Ya sentados en el despacho de visitas de mi progenitor, quiso hacerme partícipe del diagnóstico:
—Joven señor Durán, he descubierto por fin la dolencia que ha provocado el decaimiento y la pérdida de visión de su padre, y no son buenas noticias. —Noté el nudo en la garganta y tuve que forzarme a tragar saliva a la vez que asentía. —Se trata del treponema pálidum, una subvariedad de la treponematosis llamada "Siphylus".
—Por favor, hable de manera que le pueda comprender. No entiendo de medicina.
—De acuerdo. —Asintió y obedeció. —Es también llamada Gran Gore [NdE: *enorme coágulo], y tiene síntomas y efectos tales como manchas en la piel, picores, pústulas, pérdida de visión y agarrotamiento entre otros de naturaleza íntima. En sus últimos estadios puede llegar a causar ceguera, parálisis y... muerte.

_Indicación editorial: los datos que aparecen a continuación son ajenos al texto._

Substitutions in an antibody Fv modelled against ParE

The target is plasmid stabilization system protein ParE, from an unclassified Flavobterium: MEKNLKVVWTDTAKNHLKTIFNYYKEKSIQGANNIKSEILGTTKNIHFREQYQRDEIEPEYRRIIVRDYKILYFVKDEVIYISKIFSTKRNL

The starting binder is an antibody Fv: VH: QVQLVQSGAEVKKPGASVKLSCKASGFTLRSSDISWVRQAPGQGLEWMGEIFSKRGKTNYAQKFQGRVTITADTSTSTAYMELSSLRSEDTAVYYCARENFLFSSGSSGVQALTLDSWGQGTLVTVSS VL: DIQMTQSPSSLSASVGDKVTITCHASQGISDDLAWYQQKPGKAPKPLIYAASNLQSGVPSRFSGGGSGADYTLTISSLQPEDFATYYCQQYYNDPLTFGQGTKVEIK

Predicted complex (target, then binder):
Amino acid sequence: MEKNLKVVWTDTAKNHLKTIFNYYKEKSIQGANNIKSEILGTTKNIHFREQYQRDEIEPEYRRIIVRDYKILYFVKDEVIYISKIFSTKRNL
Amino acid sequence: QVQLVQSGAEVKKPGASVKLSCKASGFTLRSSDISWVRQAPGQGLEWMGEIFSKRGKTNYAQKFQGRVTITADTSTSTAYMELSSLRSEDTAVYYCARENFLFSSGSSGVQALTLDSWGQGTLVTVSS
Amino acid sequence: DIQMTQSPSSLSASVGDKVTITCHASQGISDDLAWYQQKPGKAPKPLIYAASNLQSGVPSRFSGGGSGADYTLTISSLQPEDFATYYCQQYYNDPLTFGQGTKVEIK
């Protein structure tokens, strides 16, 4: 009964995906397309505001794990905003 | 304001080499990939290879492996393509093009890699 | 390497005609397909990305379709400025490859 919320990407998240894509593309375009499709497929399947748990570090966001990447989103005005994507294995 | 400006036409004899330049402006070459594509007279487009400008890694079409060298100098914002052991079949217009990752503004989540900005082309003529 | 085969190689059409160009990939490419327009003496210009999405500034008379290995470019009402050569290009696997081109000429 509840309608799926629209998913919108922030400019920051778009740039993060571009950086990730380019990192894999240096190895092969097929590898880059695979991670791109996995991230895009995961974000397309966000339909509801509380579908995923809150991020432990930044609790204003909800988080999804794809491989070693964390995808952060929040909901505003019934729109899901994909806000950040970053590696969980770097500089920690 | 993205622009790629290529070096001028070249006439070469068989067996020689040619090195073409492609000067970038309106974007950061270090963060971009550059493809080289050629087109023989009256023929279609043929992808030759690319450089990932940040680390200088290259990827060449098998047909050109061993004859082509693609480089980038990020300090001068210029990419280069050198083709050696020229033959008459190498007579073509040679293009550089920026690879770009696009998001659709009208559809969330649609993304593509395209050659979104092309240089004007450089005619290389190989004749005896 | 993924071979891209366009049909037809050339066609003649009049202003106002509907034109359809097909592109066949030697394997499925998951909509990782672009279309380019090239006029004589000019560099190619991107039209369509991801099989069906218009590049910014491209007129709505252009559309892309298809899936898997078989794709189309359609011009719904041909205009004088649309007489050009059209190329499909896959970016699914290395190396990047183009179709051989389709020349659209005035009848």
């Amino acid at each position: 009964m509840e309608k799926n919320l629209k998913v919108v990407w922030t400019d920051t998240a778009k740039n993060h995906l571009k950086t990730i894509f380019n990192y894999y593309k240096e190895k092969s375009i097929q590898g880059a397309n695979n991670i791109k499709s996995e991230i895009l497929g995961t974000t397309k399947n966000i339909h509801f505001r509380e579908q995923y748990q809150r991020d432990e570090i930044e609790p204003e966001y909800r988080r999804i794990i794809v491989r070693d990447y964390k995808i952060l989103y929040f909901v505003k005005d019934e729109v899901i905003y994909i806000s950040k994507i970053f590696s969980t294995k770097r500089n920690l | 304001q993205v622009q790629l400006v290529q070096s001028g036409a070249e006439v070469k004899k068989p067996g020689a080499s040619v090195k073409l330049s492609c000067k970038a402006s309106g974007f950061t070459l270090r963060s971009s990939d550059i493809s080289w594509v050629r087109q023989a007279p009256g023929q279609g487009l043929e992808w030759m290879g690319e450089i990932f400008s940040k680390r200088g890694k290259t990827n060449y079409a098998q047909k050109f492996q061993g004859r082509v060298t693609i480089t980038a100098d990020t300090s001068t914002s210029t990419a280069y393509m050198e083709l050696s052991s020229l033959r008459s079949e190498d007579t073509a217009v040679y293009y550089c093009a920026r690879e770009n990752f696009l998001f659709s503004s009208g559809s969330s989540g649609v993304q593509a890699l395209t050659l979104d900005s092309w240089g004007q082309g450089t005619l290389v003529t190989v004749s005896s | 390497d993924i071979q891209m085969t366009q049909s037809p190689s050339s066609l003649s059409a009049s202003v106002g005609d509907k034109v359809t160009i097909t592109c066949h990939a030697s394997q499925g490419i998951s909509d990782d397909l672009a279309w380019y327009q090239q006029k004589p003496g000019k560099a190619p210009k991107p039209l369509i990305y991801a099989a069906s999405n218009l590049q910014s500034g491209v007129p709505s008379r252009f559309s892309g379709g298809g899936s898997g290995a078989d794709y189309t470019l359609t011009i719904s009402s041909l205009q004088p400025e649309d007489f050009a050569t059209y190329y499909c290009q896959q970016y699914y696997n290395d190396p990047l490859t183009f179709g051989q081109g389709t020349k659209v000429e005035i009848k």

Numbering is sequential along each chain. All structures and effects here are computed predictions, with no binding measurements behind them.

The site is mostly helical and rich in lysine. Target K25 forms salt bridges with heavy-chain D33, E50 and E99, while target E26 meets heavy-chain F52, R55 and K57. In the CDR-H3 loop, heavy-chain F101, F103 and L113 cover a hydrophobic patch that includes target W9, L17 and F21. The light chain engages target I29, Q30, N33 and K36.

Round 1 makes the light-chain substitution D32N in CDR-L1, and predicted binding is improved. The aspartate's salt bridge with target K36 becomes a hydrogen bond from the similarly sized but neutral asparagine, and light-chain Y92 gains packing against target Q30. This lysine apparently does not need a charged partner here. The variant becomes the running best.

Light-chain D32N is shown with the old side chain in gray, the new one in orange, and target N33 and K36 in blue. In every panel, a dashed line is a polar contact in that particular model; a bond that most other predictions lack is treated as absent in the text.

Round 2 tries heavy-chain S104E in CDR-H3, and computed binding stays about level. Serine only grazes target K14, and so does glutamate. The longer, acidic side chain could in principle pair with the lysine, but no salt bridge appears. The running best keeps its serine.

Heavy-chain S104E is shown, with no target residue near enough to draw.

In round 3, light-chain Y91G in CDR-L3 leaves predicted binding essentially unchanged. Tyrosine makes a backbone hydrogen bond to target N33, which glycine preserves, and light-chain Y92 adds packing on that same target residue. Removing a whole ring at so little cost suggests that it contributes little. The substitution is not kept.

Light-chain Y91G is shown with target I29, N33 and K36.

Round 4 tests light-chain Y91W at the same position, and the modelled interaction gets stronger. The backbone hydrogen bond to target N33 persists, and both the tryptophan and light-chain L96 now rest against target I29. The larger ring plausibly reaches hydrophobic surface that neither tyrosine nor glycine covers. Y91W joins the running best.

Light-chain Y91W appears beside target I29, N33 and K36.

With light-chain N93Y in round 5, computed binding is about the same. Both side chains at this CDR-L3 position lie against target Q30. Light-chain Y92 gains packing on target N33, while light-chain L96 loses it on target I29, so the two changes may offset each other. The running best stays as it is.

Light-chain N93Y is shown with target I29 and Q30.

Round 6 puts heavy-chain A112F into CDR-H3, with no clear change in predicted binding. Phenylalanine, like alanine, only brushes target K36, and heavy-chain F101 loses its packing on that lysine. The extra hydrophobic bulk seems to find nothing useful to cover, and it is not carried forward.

—¡Por Dios! —De repente tenía la boca seca. —¿Y la cura? ¿Hay cura?
—Verá —aunque asintió, su voz no sonó muy esperanzada—... usualmente esta infección puede tardar años en detectarse e incluso en llegar a tornarse grave, pero da la impresión de que la variedad que ha adquirido el Chevalier proviene de una cepa "salvaje" cuyo desarrollo es mucho más acelerado de lo usual, probablemente importada del trópico. Como sabrá usted, hace ya unos días que casi no puede levantarse de la cama, y la visión del ojo derecho ya es poco mejor que nula.
—¡Tiene que haber un tratamiento! —Grité levantándome y golpeando la mesa con las manos. Al ver su expresión entre ofendida y asustada, volví a sentarme. —Solo pida lo que necesite; se lo proporcionaré.

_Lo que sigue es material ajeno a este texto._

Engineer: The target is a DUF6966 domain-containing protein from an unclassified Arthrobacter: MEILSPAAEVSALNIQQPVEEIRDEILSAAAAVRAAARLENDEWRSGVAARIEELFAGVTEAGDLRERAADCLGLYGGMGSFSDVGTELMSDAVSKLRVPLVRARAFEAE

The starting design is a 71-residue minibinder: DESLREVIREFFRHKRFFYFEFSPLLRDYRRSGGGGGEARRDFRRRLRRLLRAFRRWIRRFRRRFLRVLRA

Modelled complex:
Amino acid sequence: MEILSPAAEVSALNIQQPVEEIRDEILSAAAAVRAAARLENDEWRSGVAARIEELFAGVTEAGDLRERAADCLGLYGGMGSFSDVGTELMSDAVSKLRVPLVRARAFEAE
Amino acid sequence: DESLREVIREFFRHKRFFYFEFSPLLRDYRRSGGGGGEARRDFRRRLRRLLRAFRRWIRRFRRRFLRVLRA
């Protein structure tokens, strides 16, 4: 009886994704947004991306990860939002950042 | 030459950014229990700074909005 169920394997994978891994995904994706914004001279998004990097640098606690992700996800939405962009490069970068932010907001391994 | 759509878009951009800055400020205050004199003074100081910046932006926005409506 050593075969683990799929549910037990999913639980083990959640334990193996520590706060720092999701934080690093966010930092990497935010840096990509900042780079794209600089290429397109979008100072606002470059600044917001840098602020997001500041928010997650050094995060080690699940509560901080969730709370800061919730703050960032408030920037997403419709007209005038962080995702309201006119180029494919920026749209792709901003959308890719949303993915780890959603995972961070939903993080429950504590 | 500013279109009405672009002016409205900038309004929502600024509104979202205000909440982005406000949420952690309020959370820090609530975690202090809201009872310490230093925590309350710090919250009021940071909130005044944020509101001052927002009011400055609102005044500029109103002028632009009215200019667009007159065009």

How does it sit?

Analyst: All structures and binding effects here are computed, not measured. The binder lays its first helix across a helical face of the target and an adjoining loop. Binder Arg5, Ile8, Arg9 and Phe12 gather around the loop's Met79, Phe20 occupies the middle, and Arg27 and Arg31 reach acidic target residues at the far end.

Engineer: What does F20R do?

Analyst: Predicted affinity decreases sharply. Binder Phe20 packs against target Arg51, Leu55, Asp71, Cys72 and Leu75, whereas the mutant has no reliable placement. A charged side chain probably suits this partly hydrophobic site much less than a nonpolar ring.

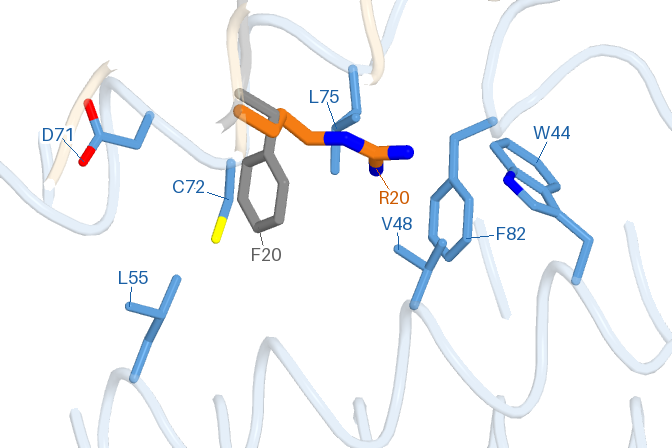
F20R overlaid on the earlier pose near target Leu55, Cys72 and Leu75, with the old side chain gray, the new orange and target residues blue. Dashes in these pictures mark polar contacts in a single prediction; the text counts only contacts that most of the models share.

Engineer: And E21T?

—La cura no es totalmente eficaz, y solo suele ser efectiva en los primeros estadios de la enfermedad. Se trata de la ingesta de ciertas dosis de mercurio.

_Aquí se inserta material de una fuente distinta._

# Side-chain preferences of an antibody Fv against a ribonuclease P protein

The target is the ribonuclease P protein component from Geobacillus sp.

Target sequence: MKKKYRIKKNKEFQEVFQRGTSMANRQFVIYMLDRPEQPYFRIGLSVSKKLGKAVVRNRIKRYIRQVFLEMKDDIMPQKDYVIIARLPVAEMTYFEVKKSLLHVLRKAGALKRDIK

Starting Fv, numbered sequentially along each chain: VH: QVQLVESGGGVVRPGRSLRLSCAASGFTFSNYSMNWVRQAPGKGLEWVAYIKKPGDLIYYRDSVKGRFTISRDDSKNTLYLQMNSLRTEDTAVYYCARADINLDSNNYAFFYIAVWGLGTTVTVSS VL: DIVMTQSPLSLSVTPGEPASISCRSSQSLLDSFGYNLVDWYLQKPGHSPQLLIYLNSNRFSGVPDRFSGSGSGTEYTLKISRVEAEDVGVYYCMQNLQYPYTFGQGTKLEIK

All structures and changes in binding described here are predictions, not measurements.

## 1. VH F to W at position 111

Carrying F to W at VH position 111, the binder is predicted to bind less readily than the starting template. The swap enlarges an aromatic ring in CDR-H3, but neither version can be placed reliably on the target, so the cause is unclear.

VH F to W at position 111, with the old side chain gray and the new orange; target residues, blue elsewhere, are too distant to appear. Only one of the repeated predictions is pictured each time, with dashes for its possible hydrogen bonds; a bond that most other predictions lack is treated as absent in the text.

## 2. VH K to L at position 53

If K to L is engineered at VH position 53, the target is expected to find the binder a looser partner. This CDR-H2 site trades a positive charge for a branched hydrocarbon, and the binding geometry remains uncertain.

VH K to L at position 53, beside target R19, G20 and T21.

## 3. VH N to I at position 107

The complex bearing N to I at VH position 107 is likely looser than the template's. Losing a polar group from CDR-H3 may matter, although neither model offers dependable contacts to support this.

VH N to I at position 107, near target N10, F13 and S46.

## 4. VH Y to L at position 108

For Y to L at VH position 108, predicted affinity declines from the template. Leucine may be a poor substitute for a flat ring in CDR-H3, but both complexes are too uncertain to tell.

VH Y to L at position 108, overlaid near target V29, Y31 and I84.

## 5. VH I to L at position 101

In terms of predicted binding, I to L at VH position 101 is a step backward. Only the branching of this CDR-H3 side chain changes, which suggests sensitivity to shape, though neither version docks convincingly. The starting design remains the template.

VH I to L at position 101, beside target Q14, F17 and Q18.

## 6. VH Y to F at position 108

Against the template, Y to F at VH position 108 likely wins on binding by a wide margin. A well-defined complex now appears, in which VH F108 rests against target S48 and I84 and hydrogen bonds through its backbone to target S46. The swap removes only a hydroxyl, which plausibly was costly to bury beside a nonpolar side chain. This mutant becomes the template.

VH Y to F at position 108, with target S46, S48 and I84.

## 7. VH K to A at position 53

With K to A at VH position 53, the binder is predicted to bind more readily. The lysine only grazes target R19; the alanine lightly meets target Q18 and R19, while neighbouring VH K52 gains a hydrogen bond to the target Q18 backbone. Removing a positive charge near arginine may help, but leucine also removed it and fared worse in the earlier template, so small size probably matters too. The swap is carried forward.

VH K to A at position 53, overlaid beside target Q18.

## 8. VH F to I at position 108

—Pero... —Mis escasos conocimientos químicos acudieron al rescate. —¿Eso no es veneno?
—Sí. Un veneno que, en la dosis justa, a veces "mata" la causa del siphylus sin llegar a provocar daños graves en su portador.
—¿No hay otra solución?
—No, según la ciencia de hoy en día; y ya le digo que podría no resultar eficiente tal y como está de avanzada su infección. Si usted decide que se lo suministremos, solo sabremos si este mal ha remitido a lo largo de los próximos meses.
—Adelante. No pierda tiempo. —En el ceño fruncido que mantuvo mientras se quedaba inmóvil, intuí que había algo más que no me había dicho. —Continúe.
—Verá, es un tema delicado, y su padre no quería que se lo comunicase a nadie, pero considero que usted ha de saberlo; se trata del método de contagio del siphylus: requiere de contacto sexual.
—Pero... no puede... si mi padre no... —Entonces comprendí a lo que se refería. —¡¿Y mi madre?! ¿Está bien?
—Vengo de auscultarla a ella. También la ha contraído, aunque la infección está menos avanzada, como si fuera posterior. —Mis manos no dejaban de temblar. ¿Cómo era posible? Ella no se había quejado de nada; la había notado alicaída y cansada en las últimas semanas, pero nunca sospeché. ¿Acaso se había estado conteniendo para aparentar estar bien? —Joven señor Durán, eso significa que el mercurio podría tener aún más posibilidades de funcionar en ella que con su padre, ya que el contagio debió ser posterior.
—Pero eso significa también... que mi padre estuvo con otra mujer. —Al menos, el enfado había conseguido el efecto de templar mi actitud. Sabía que los hombres tenían por costumbre el acudir a prostíbulos, tener amantes o ciertos escarceos, pero mi padre (mi muy creyente padre, tan obediente de la Biblia) se las había dado de casto, ejemplar y correcto durante toda la vida, anunciando que nunca, jamás, nadie podría demostrar ninguna acusación con la que manchase su buena conducta marital. Casi me sentí tan traicionado como seguro que mi propia madre se sentía. —Prepare las dosis de mercurio, doctor. Haga todo lo que pueda por ellos.
Asintió mientras recogía su maletín, y luego me puso la mano sobre el hombro izquierdo. —Lo siento mucho, joven señor. —Eso no había sonado muy bien, y menos aún viniendo de un doctor.